II. A Reforma na França
No início do século XVI, a França era a maior
potência da Europa, sendo governada por monarcas absolutistas. Além
disso, desde o século XIII firmara-se a idéia de que a Igreja
francesa tinha uma posição privilegiada em relação a
Roma ("galicanismo"), o que certamente interessava aos reis. No início do
seu reinado, Francisco I (1515-47) firmou com o papa Leão X a
Concordata de Bolonha (1516), que aumentou sensivelmente o poder da coroa sobre
a igreja, concedendo ao monarca o direito de indicar os bispos e outras
autoridades eclesiásticas.
Foi nesse contexto que começaram a difundir-se na França as
idéias revolucionárias pregadas pelo monge alemão Martinho
Lutero, que propunha uma radical reforma teológica e institucional da
Igreja com base nos princípios da centralidade das Escrituras, da
justificação do pecador pela graça de Deus, mediante a
fé em Jesus Cristo, e do sacerdócio universal de todos os
fiéis.
Até o final da década de 1520, Francisco I mostrou-se
tolerante para com os protestantes franceses. A tolerância do rei
transformou-se em hostilidade quando as circunstâncias políticas o
levaram a precisar do apoio da hierarquia francesa e do papa, que agora, em
troca desse apoio, exigiam a supressão dos evangélicos. Como parte
da aproximação com Roma, o rei promoveu o casamento do seu filho
Henrique com Catarina de Médici, uma sobrinha do papa Clemente VII. A
situação complicou-se ainda mais quando elementos protestantes
radicais apelaram para a violência e iconoclasmo.

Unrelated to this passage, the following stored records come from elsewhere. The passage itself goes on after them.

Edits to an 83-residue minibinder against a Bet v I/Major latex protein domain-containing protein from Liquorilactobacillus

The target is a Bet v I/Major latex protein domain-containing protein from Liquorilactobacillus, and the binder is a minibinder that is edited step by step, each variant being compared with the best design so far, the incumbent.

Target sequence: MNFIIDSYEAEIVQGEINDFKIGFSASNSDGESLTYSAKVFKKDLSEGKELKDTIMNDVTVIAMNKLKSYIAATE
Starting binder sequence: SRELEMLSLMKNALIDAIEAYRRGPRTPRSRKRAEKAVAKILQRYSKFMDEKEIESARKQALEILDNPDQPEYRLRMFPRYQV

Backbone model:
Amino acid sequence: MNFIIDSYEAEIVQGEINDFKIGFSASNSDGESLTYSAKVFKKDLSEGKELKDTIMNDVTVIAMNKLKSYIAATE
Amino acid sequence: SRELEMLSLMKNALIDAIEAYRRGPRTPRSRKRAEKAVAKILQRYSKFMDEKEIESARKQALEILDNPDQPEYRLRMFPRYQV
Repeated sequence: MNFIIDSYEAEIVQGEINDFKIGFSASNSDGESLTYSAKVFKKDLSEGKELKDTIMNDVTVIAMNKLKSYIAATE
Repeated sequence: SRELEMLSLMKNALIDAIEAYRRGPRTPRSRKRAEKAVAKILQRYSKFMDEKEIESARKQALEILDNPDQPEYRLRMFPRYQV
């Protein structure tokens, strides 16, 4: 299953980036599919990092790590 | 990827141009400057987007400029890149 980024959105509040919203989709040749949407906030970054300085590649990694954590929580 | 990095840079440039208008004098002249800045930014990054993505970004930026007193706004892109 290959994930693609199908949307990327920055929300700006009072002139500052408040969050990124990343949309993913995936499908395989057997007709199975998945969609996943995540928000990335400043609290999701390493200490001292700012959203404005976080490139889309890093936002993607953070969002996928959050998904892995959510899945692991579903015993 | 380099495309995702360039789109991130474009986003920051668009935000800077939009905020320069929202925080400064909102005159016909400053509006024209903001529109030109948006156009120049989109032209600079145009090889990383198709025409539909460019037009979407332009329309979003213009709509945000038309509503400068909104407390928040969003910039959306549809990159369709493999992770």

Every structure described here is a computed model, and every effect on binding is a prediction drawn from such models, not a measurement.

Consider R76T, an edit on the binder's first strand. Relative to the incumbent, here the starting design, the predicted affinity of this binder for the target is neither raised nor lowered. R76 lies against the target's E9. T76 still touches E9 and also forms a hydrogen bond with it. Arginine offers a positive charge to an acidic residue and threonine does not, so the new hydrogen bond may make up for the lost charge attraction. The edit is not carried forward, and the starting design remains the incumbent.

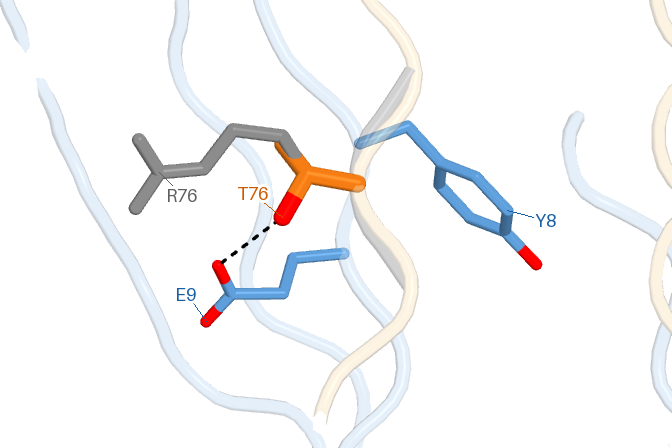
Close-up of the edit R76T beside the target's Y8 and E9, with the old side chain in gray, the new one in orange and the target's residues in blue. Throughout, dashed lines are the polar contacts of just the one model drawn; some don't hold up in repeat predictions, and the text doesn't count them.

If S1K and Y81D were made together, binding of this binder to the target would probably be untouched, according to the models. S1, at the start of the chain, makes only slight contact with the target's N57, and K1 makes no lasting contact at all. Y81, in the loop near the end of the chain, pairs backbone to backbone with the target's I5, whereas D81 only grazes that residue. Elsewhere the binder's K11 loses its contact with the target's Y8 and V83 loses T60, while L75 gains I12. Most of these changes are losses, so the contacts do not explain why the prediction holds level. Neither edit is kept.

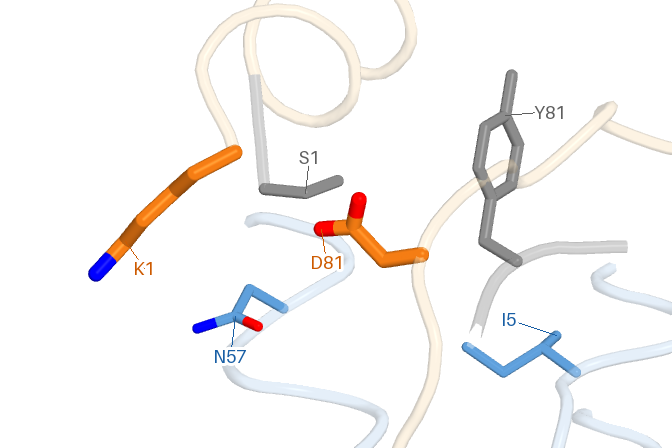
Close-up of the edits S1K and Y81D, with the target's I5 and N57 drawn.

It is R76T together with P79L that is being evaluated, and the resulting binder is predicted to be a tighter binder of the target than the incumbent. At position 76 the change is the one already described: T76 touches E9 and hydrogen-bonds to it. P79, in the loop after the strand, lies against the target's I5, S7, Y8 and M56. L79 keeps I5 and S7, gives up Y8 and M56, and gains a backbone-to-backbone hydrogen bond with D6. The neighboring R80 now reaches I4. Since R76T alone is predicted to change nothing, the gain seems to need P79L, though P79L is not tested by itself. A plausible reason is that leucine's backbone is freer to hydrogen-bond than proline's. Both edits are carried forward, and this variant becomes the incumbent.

A partir de 1533, a perseguição de Francisco I contra os
protestantes alternou-se entre prisões, torturas e
execuções, e, ocasionalmente, a moderação exigida
pelas alianças com os príncipes luteranos alemães na luta
contra o imperador Carlos V. Muitos evangélicos foram protegidos da
severidade do rei pela sua própria irmã, Marguerite
d’Angoulême, esposa do rei Henrique de Navarra, outra simpatizante
das novas idéias.
Logo ficou claro que a movimento de reforma na França só
poderia prosperar com auxílio externo, e esse auxílio veio da
igreja reformada de Genebra, sob a firme liderança do mais ilustre dos
protestantes franceses, o pastor e teólogo João Calvino
(1509-1564). Calvino tornou-se conhecido em 1536, quando publicou a primeira
edição da sua importante obra, As Institutas da
Religião Cristã. À guisa de prefácio, ele
escreveu uma longa carta a Francisco I, apelando em favor dos perseguidos. Com
isso, repentinamente Calvino viu-se transformado no grande líder,
ideólogo e apologista do protestantismo francês.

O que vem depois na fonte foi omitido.